Long Beach Light Robot Light | |
Location: | Long Beach Harbor California United States |
Coordinates: | 33.7232°N -118.1868°W |
Yearbuilt: | n/a (first) |
Yearlit: | 1949 (current) |
Automated: | 1949 |
Foundation: | concrete piles |
Construction: | concrete building (current) metal skeletal tower (first) |
Shape: | two-stage rectangular building with light on flat roof (current) square tower with double balcony and lanten (first) |
Marking: | white building (current) |
Characteristic: | Fl W 5s. |
Fogsignal: | blast every 30s. continuously |
Managingagent: | United States Coast Guard[1] [2] [3] |
Long Beach Light also known as the Long Beach Harbor Light, is a lighthouse on Long Beach Harbor in California.
Long Beach Harbor Light looks different from a traditional lighthouse. Labeled the "robot light" when established in 1949, it is completely automated and was the forerunner of the new version of 20th-century lighthouses on America's West Coast. The 42feet high white, rectangular tower with a columnar base, features a 36inches airway-type beacon and is controlled by the ANRAC system from the Los Angeles Harbor Light. The three-story facility, of monolithic design, is built of concrete supported on six cement columns cast into six pockets of a crib. It had dual tone fog signals and a radio beacon.

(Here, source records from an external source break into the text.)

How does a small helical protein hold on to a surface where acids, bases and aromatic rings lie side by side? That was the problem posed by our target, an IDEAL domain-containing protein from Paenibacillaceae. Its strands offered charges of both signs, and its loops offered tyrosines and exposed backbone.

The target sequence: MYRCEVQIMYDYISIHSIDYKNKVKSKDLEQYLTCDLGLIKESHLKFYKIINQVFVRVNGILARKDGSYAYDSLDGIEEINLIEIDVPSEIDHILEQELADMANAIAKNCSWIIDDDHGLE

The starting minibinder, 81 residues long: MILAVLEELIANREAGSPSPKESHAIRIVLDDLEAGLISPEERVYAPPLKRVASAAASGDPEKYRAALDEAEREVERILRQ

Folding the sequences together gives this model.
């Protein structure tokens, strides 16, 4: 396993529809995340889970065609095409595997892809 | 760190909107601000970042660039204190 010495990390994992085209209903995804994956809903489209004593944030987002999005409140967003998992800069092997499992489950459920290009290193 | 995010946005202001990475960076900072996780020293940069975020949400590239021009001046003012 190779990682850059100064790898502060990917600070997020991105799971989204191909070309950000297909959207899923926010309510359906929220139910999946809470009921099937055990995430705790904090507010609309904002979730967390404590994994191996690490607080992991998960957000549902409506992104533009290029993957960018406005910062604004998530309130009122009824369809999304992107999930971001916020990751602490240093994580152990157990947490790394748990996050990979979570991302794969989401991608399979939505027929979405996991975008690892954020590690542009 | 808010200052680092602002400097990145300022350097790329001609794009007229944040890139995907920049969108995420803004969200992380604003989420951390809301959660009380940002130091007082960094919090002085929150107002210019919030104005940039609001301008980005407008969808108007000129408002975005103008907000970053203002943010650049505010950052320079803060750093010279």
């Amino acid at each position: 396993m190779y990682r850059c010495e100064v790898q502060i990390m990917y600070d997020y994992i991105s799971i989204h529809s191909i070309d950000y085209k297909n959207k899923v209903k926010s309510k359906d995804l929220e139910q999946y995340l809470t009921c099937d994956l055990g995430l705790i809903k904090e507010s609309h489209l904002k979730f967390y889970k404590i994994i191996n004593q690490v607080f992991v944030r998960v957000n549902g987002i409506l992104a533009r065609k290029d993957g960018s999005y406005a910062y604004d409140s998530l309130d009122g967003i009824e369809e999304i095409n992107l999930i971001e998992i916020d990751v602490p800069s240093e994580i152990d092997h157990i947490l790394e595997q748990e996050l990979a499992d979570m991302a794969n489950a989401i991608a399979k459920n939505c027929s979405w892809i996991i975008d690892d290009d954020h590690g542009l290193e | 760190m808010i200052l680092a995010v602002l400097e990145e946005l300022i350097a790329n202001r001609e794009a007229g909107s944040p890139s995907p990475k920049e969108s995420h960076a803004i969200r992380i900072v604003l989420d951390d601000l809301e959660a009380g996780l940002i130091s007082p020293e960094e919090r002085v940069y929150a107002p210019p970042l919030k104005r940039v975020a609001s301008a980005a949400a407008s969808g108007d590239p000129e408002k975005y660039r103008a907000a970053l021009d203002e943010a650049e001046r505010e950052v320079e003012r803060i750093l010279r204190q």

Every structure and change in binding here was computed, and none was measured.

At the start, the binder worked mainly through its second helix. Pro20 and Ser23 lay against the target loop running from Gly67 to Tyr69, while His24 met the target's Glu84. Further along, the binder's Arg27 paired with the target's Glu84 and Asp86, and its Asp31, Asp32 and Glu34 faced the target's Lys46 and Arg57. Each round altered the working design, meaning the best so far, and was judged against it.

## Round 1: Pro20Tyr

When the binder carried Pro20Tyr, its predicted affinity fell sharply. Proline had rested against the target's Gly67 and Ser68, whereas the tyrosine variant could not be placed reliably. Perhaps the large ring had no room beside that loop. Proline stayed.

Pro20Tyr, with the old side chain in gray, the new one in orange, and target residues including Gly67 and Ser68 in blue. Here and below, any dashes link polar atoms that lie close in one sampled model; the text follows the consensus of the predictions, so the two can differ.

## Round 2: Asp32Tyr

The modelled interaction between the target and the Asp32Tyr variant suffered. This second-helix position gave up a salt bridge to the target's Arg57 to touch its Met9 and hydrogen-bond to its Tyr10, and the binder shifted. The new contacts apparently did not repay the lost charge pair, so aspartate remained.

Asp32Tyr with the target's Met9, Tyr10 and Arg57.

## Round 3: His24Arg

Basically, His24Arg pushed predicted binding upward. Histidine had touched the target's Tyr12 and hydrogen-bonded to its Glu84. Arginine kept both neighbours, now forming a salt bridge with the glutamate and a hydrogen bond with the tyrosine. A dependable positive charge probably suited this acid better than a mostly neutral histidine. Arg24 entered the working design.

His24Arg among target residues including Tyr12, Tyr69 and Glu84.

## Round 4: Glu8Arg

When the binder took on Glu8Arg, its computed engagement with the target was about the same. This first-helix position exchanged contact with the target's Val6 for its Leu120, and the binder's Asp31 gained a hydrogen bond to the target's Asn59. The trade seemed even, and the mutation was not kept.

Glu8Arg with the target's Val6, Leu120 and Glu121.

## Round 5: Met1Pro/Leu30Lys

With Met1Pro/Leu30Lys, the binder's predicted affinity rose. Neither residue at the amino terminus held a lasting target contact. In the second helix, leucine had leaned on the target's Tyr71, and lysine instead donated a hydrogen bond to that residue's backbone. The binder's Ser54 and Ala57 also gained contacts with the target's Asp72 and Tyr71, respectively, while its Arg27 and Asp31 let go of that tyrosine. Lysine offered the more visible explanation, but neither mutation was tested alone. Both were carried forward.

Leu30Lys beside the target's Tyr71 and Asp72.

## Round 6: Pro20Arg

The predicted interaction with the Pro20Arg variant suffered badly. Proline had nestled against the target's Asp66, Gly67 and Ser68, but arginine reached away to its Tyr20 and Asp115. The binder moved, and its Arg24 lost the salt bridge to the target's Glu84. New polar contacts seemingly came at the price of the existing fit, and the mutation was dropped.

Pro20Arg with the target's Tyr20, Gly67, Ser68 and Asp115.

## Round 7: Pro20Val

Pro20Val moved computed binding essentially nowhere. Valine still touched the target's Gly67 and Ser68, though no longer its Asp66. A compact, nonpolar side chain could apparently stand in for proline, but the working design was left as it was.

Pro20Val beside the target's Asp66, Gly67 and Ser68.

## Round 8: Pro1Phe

In its commanding position in San Pedro's middle breakwater, the lighthouse was considered an uncanny mechanical wonder when first established. Later, another navigation light in the Long Beach area was erected atop the pilot station at the Port of Long Beach in 1968. Marking the harbor entrance channel, the light is accompanied by one of the United States Coast Guard's radar scanners.
This lighthouse is inaccessible to the public but can be viewed from East Ocean Boulevard at Long Beach Harbor.